_Task prompt:_ Range to reproduce from the entries below: the line with "## 4. p.Asn52Ala and p.Gly108Thr", the line with "Asn52, in CDR2, hydrogen-bonds", and every line in between. Give them exactly and give nothing else.

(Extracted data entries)
:::::
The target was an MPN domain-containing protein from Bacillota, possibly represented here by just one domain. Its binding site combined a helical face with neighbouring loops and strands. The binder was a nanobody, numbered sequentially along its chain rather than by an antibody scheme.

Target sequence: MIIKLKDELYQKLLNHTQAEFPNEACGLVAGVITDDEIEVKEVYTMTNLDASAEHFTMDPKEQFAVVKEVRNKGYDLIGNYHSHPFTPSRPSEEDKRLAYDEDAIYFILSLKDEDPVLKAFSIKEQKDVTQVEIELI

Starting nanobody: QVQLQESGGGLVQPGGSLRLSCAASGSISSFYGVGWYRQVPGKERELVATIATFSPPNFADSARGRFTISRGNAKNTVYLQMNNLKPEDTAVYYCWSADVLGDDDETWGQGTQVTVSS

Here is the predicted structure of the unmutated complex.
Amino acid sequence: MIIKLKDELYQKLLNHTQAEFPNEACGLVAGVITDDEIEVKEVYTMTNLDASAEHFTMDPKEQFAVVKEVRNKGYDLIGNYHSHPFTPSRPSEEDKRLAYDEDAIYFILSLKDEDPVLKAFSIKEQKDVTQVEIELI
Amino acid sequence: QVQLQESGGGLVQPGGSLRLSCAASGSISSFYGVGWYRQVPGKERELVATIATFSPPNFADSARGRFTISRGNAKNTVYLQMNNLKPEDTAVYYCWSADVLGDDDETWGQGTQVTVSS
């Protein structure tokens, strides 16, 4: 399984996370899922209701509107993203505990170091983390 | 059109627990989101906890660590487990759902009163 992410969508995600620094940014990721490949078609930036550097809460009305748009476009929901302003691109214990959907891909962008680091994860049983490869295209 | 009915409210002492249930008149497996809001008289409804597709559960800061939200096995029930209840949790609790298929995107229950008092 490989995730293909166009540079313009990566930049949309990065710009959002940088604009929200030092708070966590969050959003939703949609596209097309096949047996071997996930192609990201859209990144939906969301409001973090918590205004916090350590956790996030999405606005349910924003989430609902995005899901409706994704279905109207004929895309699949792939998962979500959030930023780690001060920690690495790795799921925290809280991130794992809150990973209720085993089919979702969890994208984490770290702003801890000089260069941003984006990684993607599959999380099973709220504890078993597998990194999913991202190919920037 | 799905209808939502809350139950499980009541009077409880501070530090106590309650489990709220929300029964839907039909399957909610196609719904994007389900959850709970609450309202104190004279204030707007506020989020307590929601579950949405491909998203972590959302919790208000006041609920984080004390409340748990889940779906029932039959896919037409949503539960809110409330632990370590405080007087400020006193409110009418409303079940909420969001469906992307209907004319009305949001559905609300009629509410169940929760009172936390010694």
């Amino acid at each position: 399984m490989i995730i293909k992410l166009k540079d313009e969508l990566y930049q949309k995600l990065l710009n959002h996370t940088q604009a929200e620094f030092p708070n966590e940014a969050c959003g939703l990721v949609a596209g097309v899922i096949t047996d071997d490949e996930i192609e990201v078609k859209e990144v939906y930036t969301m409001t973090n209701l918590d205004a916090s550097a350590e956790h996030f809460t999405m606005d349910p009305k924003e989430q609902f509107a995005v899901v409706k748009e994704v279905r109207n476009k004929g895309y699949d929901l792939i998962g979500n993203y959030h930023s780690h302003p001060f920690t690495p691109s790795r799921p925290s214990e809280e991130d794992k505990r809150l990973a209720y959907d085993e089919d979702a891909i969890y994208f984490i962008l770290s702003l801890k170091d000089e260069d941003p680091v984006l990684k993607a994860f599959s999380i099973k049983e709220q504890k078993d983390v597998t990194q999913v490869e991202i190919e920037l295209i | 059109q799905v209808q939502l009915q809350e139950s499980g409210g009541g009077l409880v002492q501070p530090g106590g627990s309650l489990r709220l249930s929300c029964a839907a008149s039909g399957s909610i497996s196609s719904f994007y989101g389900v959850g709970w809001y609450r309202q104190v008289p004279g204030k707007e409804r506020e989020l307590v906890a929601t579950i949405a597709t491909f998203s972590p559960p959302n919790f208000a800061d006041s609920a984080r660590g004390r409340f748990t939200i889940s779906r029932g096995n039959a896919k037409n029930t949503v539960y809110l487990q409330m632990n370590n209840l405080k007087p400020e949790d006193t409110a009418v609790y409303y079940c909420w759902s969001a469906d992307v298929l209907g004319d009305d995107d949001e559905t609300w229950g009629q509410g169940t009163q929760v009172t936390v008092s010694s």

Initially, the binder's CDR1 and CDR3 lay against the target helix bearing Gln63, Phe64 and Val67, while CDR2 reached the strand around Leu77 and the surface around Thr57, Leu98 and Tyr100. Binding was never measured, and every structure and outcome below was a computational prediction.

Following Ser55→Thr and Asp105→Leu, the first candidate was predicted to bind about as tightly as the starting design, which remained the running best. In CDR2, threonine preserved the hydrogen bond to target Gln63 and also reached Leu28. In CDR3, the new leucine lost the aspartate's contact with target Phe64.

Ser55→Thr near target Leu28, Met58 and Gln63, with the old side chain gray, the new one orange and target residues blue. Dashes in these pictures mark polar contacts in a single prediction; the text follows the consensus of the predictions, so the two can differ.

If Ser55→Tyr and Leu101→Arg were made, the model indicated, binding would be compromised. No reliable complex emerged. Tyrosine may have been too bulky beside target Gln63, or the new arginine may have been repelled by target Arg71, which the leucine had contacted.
:::::
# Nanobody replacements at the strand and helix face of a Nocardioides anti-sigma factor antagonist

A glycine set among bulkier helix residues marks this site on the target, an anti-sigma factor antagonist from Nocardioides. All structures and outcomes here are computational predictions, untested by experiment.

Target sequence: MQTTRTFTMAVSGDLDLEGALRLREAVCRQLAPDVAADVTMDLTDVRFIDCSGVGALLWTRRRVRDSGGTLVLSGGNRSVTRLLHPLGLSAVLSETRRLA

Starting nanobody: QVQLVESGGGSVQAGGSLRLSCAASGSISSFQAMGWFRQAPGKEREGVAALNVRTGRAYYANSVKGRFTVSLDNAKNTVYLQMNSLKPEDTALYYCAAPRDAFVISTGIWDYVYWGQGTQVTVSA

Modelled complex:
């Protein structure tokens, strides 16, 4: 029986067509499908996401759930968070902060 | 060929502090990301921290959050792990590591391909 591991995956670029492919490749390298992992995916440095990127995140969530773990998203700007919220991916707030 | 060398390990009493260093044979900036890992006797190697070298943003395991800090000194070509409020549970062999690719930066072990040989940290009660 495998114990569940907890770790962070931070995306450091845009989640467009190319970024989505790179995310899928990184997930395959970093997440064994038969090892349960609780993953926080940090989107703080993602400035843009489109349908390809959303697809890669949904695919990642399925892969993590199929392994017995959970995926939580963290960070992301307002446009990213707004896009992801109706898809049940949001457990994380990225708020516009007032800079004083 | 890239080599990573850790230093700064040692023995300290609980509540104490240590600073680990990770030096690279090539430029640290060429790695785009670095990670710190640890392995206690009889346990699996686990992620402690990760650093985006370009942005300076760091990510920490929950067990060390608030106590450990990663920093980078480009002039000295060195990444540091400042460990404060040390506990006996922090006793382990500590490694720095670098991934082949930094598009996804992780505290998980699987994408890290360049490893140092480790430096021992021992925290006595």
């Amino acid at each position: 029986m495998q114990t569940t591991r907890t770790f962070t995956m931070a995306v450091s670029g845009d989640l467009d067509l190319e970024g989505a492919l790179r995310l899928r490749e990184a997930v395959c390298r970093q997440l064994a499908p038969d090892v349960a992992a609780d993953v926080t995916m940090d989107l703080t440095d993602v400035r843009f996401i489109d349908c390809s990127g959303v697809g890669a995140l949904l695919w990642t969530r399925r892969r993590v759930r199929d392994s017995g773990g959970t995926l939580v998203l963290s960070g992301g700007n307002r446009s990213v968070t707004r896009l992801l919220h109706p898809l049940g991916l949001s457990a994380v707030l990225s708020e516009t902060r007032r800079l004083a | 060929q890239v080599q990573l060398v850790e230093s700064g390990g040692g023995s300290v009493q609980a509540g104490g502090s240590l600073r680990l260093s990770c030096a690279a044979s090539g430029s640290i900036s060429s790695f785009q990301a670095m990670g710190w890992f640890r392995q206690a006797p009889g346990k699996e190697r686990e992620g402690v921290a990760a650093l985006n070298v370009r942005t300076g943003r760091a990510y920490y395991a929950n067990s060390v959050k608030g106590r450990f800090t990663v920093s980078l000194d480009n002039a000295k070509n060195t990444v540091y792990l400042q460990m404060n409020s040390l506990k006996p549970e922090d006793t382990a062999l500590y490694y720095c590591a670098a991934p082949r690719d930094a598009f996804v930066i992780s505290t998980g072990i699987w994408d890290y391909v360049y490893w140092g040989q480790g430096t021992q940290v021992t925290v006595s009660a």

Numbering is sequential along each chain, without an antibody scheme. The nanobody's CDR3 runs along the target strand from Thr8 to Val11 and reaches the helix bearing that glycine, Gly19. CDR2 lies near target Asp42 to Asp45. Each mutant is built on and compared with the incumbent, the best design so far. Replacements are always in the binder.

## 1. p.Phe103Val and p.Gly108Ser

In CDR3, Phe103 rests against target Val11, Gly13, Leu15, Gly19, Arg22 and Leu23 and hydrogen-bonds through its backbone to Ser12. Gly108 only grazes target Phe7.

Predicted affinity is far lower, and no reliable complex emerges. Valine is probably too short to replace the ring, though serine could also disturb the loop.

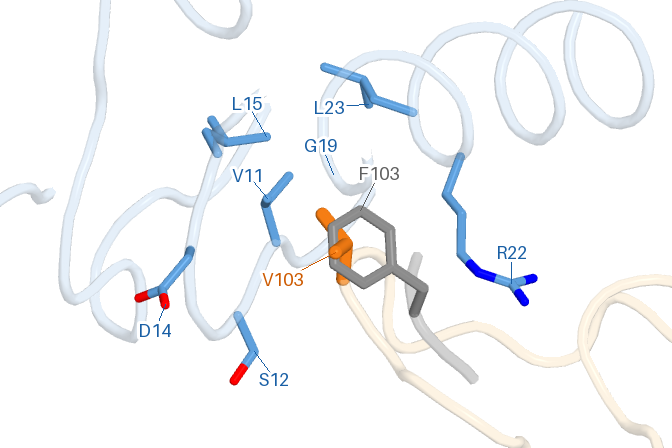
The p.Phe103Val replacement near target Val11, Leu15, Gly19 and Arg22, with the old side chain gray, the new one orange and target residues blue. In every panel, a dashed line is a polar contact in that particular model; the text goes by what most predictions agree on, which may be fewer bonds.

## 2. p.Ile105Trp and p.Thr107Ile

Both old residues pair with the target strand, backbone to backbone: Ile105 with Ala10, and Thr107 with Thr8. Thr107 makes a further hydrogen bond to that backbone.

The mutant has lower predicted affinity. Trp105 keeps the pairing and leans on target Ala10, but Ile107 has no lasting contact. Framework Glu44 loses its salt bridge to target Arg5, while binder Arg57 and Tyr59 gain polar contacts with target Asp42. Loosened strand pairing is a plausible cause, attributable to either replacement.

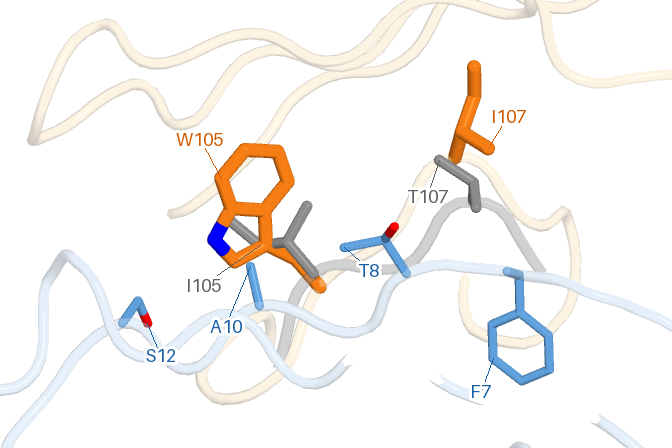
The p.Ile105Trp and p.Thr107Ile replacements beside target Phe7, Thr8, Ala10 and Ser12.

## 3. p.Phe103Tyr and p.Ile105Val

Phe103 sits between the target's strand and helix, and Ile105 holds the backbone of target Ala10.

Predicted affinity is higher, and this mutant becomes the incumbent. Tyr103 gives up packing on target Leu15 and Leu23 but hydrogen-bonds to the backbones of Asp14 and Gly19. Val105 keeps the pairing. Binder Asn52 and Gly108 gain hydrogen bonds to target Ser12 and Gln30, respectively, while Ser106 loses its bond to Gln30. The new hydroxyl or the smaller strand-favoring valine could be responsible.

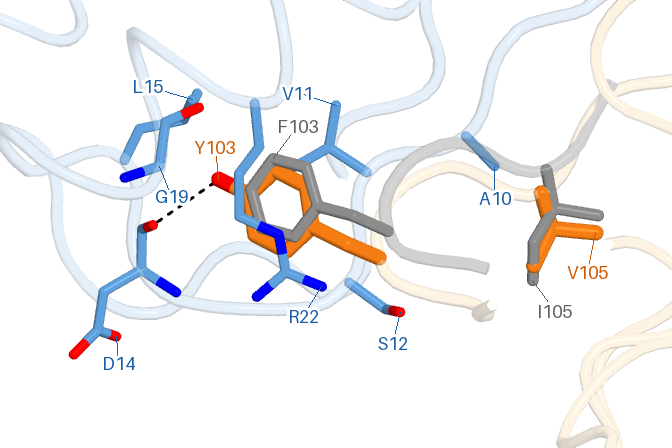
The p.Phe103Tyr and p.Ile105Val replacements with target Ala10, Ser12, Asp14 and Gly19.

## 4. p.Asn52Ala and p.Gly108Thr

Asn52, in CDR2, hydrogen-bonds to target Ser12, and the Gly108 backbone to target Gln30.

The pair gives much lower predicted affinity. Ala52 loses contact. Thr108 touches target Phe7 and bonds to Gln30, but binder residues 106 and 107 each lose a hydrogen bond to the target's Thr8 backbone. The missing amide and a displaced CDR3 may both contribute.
:::::
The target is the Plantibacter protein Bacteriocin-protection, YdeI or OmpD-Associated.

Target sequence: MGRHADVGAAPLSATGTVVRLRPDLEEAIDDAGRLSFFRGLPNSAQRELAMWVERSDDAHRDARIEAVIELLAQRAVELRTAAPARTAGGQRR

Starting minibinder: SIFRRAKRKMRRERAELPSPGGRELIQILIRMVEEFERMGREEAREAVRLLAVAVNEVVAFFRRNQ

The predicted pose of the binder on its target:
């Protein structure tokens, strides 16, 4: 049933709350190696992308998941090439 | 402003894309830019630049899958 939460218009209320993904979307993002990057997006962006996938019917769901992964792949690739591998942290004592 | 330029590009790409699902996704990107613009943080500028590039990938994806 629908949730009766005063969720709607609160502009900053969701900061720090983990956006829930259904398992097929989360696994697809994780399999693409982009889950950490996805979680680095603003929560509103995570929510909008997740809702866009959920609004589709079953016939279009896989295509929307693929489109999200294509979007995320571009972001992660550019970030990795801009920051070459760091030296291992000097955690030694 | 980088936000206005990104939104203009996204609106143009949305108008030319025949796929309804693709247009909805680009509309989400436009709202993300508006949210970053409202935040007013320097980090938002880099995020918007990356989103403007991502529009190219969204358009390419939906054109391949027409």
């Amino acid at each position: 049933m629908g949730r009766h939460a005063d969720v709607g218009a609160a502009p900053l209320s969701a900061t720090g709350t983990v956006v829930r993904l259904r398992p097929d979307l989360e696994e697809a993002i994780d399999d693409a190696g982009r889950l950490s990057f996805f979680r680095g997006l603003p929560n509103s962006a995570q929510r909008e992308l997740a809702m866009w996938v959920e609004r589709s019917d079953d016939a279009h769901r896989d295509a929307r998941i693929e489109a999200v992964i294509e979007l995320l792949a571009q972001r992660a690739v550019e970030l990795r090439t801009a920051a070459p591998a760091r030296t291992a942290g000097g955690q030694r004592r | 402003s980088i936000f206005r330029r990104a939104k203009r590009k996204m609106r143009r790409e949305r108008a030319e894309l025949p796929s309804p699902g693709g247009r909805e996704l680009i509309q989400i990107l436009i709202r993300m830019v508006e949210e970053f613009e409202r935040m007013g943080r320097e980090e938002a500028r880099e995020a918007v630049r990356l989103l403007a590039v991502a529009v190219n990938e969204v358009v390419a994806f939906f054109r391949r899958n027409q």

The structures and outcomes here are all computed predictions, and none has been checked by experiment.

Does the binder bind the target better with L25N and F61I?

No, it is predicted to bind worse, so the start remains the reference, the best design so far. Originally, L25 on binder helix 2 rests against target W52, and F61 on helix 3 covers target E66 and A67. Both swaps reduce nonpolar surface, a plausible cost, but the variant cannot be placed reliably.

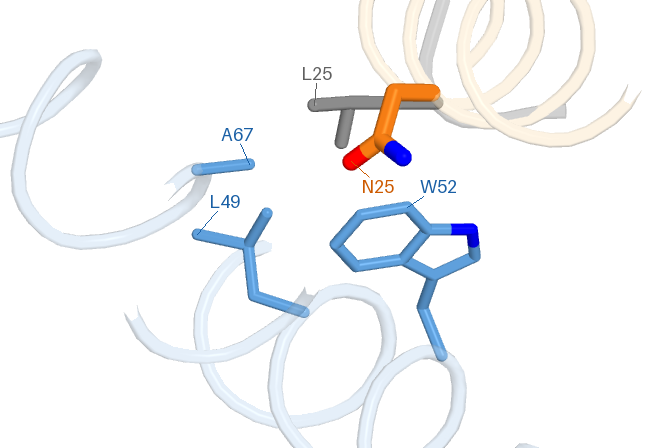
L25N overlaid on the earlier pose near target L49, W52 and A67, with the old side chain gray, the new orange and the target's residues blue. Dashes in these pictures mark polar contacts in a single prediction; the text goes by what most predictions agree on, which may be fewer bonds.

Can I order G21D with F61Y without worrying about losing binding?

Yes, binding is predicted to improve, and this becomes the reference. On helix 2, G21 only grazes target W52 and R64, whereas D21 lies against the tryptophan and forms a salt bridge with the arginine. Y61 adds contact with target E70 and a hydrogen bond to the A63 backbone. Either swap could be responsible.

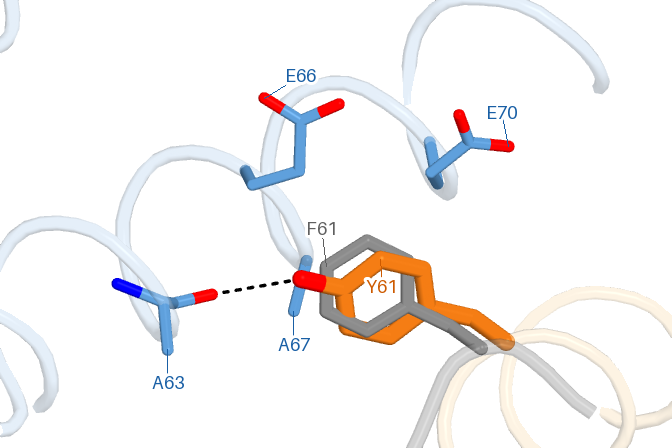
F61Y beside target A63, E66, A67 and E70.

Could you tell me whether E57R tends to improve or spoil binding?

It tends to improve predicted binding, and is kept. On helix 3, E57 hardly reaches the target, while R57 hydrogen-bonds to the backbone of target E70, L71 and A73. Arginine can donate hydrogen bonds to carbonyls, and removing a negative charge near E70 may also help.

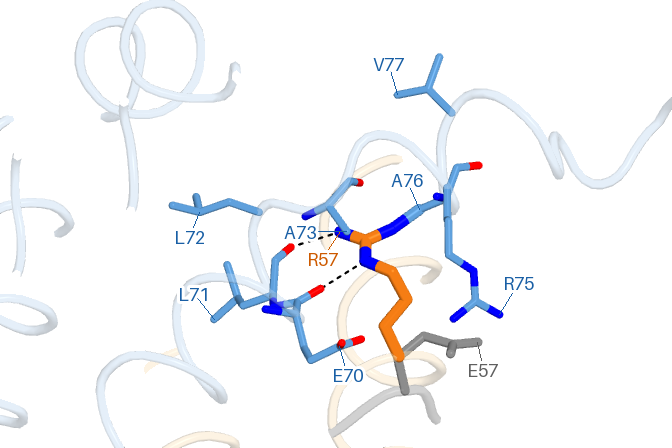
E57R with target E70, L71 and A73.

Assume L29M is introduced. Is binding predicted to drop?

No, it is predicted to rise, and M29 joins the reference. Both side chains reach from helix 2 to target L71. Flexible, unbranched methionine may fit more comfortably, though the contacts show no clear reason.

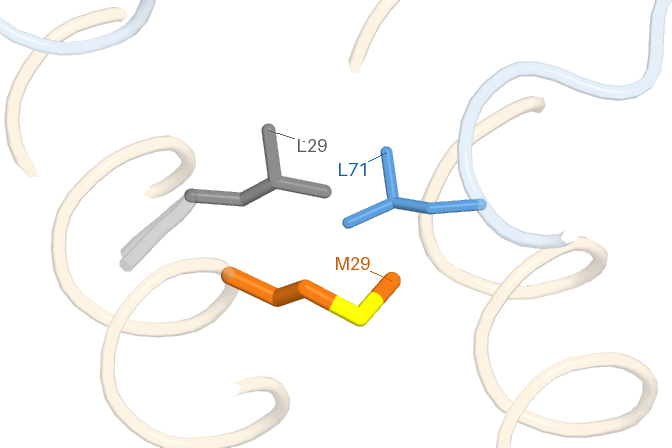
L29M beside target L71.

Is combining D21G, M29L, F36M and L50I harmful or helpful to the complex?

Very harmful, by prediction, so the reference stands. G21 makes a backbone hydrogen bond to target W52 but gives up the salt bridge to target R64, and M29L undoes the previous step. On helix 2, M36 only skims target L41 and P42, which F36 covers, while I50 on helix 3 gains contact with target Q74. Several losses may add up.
:::::
_Written response:_
## 4. p.Asn52Ala and p.Gly108Thr

Asn52, in CDR2, hydrogen-bonds to target Ser12, and the Gly108 backbone to target Gln30.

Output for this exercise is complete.